* [TASK DETAILS] Please report every line in the material below where the word "domain" is found.

* [RECORDS FOR PROCESSING]
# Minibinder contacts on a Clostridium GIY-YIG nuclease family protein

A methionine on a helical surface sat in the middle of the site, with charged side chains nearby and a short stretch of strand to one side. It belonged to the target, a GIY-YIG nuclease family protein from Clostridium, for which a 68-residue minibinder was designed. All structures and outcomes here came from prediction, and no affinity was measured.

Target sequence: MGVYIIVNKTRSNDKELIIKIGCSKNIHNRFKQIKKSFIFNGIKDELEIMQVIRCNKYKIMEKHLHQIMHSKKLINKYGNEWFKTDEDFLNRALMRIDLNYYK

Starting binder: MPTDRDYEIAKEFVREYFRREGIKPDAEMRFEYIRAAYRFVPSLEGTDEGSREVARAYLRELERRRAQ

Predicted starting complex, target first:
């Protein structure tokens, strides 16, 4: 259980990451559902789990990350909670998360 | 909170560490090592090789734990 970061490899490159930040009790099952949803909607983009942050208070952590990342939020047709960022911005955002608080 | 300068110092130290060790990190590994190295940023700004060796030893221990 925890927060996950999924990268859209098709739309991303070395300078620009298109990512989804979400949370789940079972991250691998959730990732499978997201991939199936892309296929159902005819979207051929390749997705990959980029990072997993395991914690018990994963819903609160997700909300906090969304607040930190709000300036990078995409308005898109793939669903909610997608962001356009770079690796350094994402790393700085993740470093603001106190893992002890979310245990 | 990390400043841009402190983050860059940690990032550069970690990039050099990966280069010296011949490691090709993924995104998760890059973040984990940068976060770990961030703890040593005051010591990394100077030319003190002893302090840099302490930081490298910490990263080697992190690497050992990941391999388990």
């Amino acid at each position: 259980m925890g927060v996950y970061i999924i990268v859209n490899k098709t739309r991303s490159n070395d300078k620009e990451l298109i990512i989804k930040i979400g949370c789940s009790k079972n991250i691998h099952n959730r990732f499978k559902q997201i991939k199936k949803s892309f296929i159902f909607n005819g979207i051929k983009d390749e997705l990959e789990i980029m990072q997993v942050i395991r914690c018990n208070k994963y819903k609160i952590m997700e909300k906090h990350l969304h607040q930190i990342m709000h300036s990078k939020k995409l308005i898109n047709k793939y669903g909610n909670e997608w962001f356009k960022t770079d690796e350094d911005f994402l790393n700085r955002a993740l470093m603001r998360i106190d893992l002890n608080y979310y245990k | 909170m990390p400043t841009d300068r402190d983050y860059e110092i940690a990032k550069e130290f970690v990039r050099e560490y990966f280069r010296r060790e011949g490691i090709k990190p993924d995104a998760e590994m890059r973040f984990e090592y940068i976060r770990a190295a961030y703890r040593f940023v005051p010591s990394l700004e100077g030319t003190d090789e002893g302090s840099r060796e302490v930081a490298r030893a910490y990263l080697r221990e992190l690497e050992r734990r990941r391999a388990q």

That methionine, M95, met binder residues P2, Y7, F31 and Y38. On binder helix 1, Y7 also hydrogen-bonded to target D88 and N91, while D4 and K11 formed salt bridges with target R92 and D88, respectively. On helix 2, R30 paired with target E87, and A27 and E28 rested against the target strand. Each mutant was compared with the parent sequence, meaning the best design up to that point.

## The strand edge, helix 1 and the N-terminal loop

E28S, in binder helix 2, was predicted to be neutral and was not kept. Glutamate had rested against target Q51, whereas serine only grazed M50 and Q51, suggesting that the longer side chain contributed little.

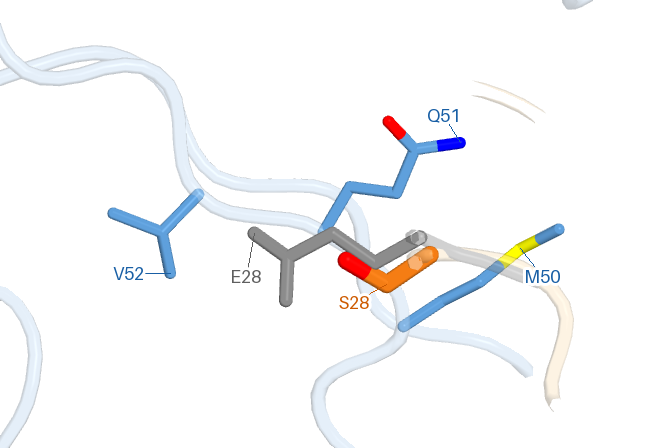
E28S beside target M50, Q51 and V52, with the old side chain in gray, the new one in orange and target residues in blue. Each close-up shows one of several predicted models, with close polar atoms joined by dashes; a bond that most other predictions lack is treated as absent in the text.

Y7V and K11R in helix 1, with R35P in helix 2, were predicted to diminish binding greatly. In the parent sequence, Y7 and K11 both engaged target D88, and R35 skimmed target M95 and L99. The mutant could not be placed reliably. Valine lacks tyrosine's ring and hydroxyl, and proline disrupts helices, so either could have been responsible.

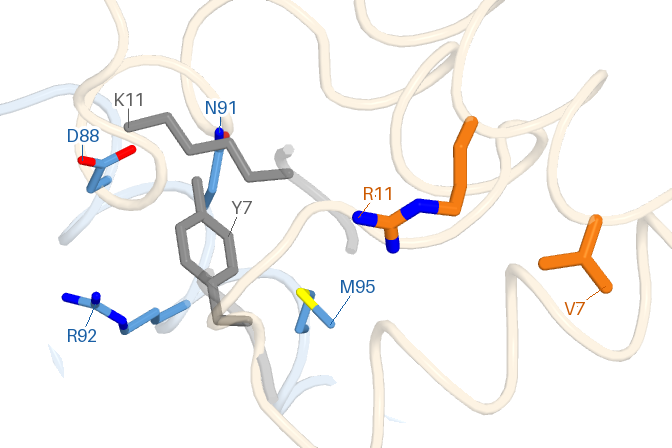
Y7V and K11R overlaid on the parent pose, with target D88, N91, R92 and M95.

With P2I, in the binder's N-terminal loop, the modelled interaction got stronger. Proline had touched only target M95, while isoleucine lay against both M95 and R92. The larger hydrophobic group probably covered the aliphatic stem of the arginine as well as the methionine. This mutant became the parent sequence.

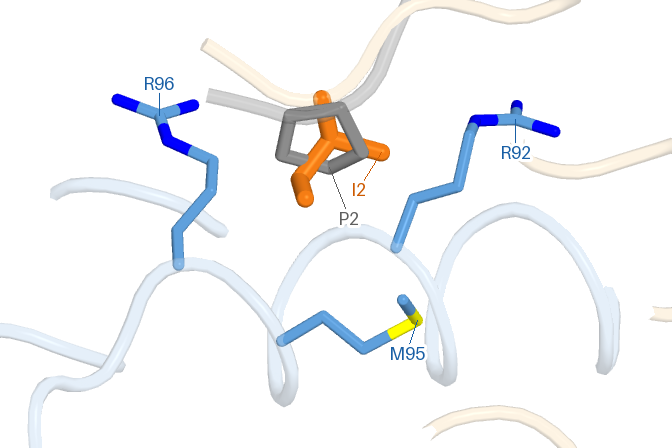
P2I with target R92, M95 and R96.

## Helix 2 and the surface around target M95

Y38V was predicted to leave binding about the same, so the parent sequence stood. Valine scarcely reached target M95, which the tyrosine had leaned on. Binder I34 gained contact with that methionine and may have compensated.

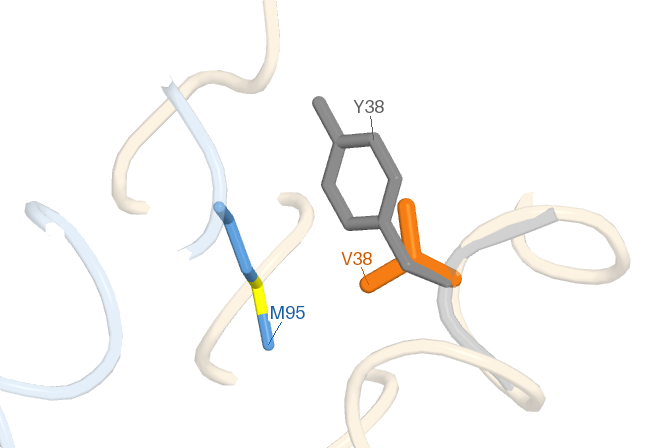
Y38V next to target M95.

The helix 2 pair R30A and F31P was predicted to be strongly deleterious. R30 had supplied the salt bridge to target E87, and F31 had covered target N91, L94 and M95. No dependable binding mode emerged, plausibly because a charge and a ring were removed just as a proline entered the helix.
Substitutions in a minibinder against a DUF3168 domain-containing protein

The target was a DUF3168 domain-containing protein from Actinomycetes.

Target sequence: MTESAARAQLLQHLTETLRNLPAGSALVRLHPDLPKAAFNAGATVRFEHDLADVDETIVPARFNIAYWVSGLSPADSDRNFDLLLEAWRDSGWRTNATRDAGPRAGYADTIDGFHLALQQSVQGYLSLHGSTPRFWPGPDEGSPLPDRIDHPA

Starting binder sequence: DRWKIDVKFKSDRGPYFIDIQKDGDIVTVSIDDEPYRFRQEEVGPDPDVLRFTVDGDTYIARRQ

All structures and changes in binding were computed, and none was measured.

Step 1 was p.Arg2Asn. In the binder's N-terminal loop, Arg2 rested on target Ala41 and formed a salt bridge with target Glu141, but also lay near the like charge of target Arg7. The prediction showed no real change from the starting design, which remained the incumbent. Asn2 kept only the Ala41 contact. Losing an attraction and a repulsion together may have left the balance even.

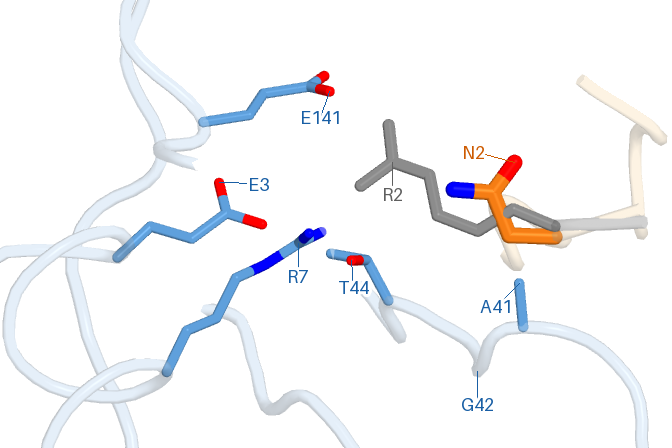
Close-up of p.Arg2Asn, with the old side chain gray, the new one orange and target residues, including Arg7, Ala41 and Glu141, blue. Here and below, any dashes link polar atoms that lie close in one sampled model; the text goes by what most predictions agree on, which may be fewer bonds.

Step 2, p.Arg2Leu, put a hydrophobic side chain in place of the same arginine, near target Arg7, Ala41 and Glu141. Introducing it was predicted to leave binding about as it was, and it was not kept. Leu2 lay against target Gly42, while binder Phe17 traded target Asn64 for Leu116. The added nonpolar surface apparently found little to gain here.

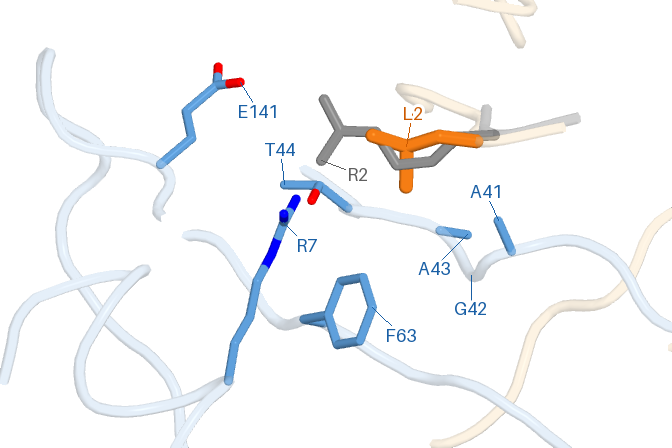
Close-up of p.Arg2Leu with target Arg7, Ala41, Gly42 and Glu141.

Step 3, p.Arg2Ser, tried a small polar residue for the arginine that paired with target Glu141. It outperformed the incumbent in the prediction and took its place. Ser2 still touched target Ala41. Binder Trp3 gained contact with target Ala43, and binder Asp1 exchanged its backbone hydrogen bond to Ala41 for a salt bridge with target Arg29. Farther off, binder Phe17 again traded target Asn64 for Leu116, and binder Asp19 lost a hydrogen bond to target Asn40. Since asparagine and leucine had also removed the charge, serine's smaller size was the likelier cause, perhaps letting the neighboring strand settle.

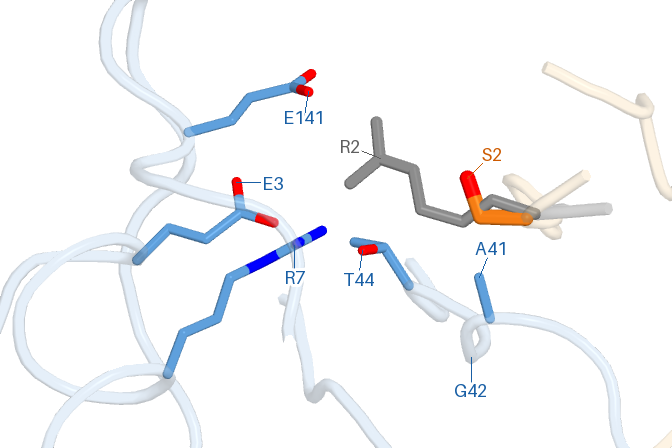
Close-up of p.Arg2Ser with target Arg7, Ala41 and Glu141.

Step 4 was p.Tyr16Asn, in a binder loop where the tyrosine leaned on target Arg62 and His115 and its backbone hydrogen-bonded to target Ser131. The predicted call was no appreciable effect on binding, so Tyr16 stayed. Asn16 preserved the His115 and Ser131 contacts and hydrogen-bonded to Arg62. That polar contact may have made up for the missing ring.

* [WRITTEN REPLY]
Substitutions in a minibinder against a DUF3168 domain-containing protein
The target was a DUF3168 domain-containing protein from Actinomycetes.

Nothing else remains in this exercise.